In this case it sounds like the problem is solved and the tractor is ready to put in service with an expectation of normal performance.
 
/ couldnt resist, ym1700 #30  
The reason I said and suggest checking the water temp is, I have one of them infrared temperature guns and it is inaccurate, I also have a digital test prob that is used in checking HVAC ( air/heat systems), one is used to read the serface tempt, while the other is used to read the interior tempt,
 
/ couldnt resist, ym1700 #31  
I agree you will get better precision measuring the temperature with professional tools. But it seems to me all he needs now is a yes/no answer to whether the overheating problem is solved. So in this case the combination of infrared thermometer, warning light not coming on, and observing no boilover, leads to the conclusion that the repair is now completed (by fixing the leaky hose fitting) and he can put the tractor back in service.

Apparently the only problem was low water level. Also, there could have been boiling at spots in the head allowed by the low system pressure and low antifreeze percentage. (boiling at 212* instead of the 240* +/ - which a 30% coolant blend in a pressurized system would allow.)

Anyhow - it looks like the case is solved. :thumbsup:
 
/ couldnt resist, ym1700
  • Thread Starter
#32  
Well decided to sell..need to free up some cash. Anyone want it $2700 gets it all. Turfs and ags
 
/ couldnt resist, ym1700 #33  
Does it have a loader?

Heck whats it matter i dont need it or want it (well really i want as many as i can get, but that wont happen while im marreid so that wont happen)!

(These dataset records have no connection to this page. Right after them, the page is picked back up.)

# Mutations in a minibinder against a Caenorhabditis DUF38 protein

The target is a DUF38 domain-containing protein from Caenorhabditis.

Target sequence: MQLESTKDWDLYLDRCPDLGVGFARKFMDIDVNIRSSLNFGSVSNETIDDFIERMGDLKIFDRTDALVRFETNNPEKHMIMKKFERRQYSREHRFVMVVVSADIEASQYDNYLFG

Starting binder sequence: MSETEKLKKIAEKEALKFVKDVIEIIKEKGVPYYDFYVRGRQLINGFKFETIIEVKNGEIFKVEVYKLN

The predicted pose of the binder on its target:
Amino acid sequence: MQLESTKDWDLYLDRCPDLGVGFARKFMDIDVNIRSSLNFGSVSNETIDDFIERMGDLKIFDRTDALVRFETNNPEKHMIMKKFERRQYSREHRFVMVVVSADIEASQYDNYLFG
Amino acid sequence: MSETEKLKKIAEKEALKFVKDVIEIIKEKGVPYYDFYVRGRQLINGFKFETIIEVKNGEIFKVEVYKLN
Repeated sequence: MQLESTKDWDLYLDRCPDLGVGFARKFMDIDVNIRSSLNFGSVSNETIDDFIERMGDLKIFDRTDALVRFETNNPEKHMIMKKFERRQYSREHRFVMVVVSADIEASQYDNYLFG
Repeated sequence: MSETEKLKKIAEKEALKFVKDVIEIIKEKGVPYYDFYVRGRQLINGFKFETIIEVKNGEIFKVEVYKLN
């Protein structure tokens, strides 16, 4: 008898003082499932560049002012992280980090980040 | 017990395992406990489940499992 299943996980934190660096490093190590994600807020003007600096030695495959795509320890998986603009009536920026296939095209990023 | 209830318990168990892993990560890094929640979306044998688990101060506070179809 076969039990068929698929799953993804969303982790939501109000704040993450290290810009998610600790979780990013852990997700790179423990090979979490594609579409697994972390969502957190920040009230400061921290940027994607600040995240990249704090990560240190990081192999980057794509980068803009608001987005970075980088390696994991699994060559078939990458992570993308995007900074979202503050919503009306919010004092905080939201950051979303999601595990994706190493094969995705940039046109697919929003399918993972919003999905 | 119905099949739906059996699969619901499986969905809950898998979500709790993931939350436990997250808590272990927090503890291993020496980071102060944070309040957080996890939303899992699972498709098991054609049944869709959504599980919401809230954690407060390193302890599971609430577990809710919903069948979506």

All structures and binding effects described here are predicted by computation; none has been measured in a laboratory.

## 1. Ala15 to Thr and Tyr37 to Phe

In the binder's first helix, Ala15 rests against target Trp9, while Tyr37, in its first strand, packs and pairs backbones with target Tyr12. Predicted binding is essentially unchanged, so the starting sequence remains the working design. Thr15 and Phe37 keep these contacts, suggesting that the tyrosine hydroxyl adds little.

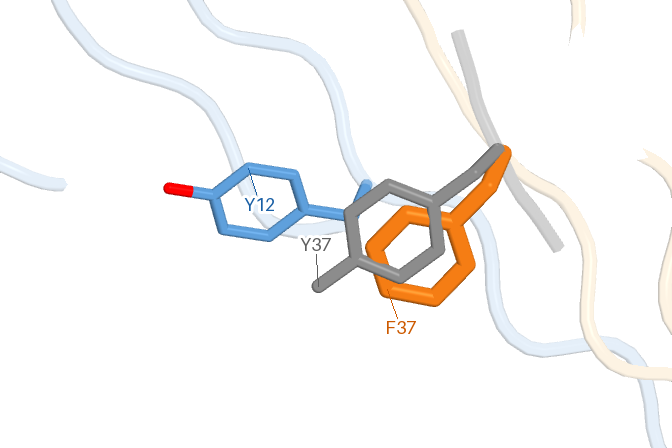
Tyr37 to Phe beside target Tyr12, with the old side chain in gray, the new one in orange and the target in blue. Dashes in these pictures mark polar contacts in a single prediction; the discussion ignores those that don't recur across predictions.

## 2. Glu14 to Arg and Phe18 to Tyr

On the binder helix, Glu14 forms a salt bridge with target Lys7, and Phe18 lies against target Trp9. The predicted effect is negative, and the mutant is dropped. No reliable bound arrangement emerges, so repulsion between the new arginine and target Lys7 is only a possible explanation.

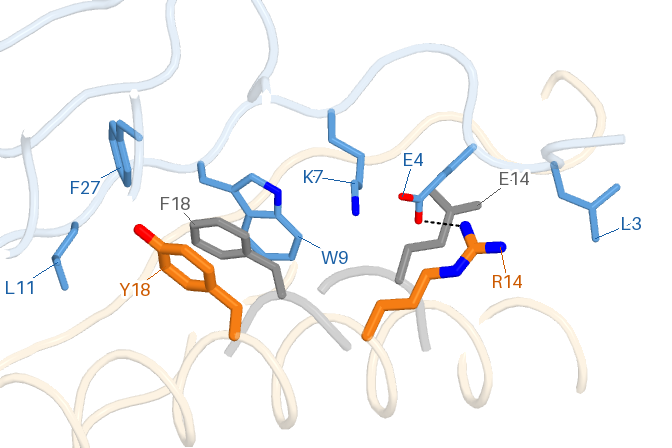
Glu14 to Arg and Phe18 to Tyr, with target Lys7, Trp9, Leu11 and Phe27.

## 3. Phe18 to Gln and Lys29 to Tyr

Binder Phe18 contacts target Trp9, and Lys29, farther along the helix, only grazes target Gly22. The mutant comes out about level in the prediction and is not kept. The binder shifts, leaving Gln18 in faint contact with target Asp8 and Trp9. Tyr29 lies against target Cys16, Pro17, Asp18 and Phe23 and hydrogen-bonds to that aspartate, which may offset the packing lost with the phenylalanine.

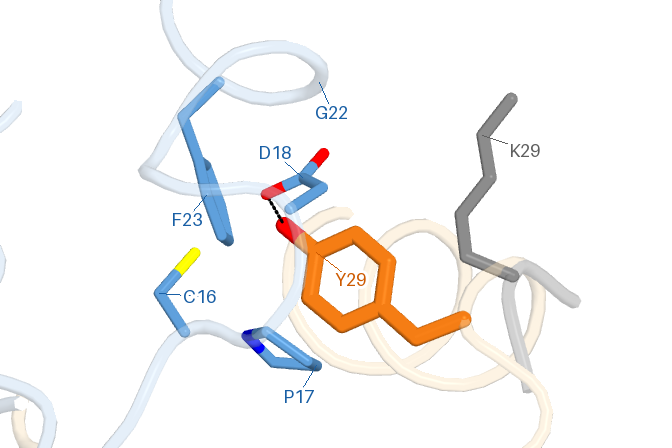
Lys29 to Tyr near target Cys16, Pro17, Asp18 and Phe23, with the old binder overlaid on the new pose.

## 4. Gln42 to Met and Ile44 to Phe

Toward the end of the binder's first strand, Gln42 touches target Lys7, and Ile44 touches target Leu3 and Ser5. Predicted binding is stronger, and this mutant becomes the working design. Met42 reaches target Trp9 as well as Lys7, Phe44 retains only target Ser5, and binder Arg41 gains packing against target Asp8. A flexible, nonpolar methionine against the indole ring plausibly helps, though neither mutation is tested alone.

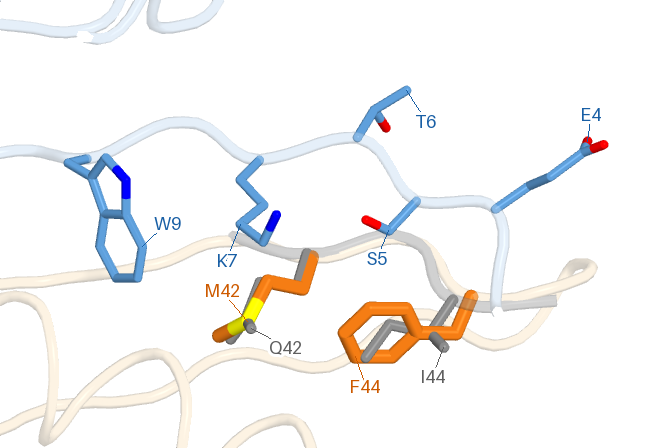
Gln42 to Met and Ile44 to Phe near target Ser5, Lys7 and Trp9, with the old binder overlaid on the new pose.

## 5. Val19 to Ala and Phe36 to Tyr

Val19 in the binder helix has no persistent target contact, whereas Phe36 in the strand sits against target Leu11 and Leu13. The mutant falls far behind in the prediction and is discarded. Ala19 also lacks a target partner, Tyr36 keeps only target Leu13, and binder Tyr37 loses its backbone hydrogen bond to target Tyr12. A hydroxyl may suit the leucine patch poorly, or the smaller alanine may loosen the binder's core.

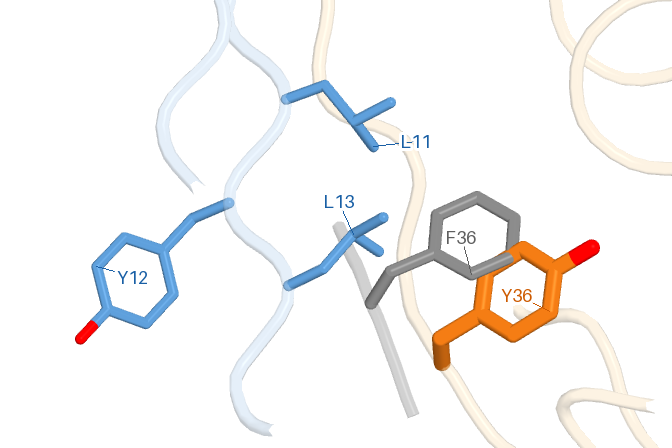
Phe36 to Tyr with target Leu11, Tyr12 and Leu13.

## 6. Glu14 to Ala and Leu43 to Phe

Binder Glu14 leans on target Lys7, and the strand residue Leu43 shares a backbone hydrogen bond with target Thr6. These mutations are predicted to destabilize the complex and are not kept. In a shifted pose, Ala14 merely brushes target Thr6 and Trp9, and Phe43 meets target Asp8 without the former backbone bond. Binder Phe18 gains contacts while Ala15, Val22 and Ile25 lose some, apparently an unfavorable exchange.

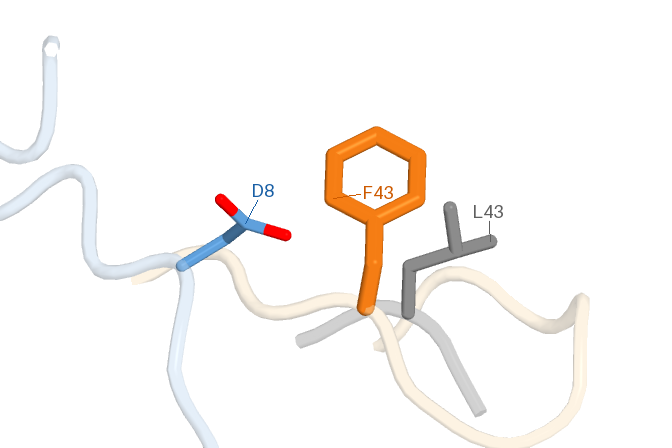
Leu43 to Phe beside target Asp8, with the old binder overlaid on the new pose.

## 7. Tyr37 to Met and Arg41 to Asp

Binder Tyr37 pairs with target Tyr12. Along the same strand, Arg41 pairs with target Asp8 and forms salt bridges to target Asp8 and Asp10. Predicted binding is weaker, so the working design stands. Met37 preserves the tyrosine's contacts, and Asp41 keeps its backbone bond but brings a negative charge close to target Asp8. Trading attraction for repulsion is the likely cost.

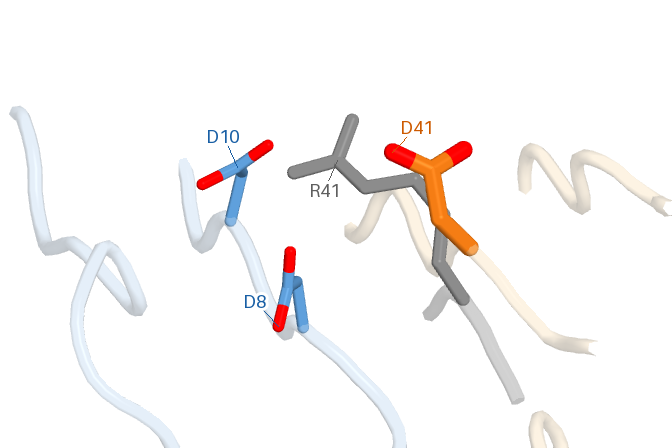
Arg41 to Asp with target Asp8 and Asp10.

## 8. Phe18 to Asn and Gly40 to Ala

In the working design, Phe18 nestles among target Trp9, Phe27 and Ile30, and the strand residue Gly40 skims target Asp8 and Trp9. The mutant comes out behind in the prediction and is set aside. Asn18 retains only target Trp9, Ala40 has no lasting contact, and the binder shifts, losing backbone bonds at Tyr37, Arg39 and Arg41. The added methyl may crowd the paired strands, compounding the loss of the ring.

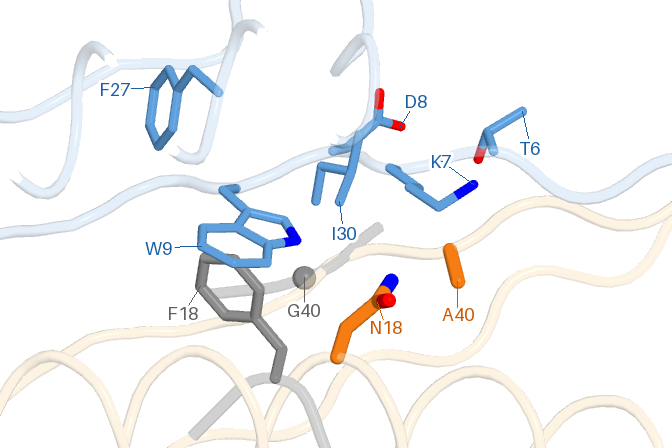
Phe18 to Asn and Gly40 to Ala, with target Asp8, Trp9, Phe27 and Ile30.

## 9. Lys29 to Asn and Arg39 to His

And we all here know the problems! ha
 
/ couldnt resist, ym1700 #34  
Well decided to sell..need to free up some cash. Anyone want it $2700 gets it all. Turfs and ags
Shouldn't have any problem selling it, if you do and you need to sale it quick, you might consider putting the AG tires back on, Drop the price to 2,500 then sell the turf's separate for 300, ;) would get you 100 more than you're asking, the lower 2500 price is more attracting to a potential buyer,
 
/ couldnt resist, ym1700 #35  
Yea should sell fast. Was also wondering about the tires. Its bout time to start thinking about food plots. You will sell it fast. I do really hate I can't buy it. But I can only drive one tractor! And I really want a larger ag style tractor to turn a larger bush hog anyway. Like a jd. 10something or a ford 3000. Or even an old Massey but I don't see many of those.
 
/ couldnt resist, ym1700
  • Thread Starter
#36  
no loader, and I already put the ags back on it..:)

I put it on CL in my area and no bites yet..weird kinda they usually go fast. the turfs are practically brand new..so tractor is only like $1800 if you consider the cost of the turfs new.

Why am I selling? Figure one would ask...the workshop I am building is costing me more then I planned and to STAY married, I need to get my cash back out of this tractor..I probably shouldn't have bought it..but...lol
 
/ couldnt resist, ym1700 #40  
Too bad most don't know how much the turfs cost but cause they fit jd as well u may want to sell tractor for like $2200 and sell turfs separate.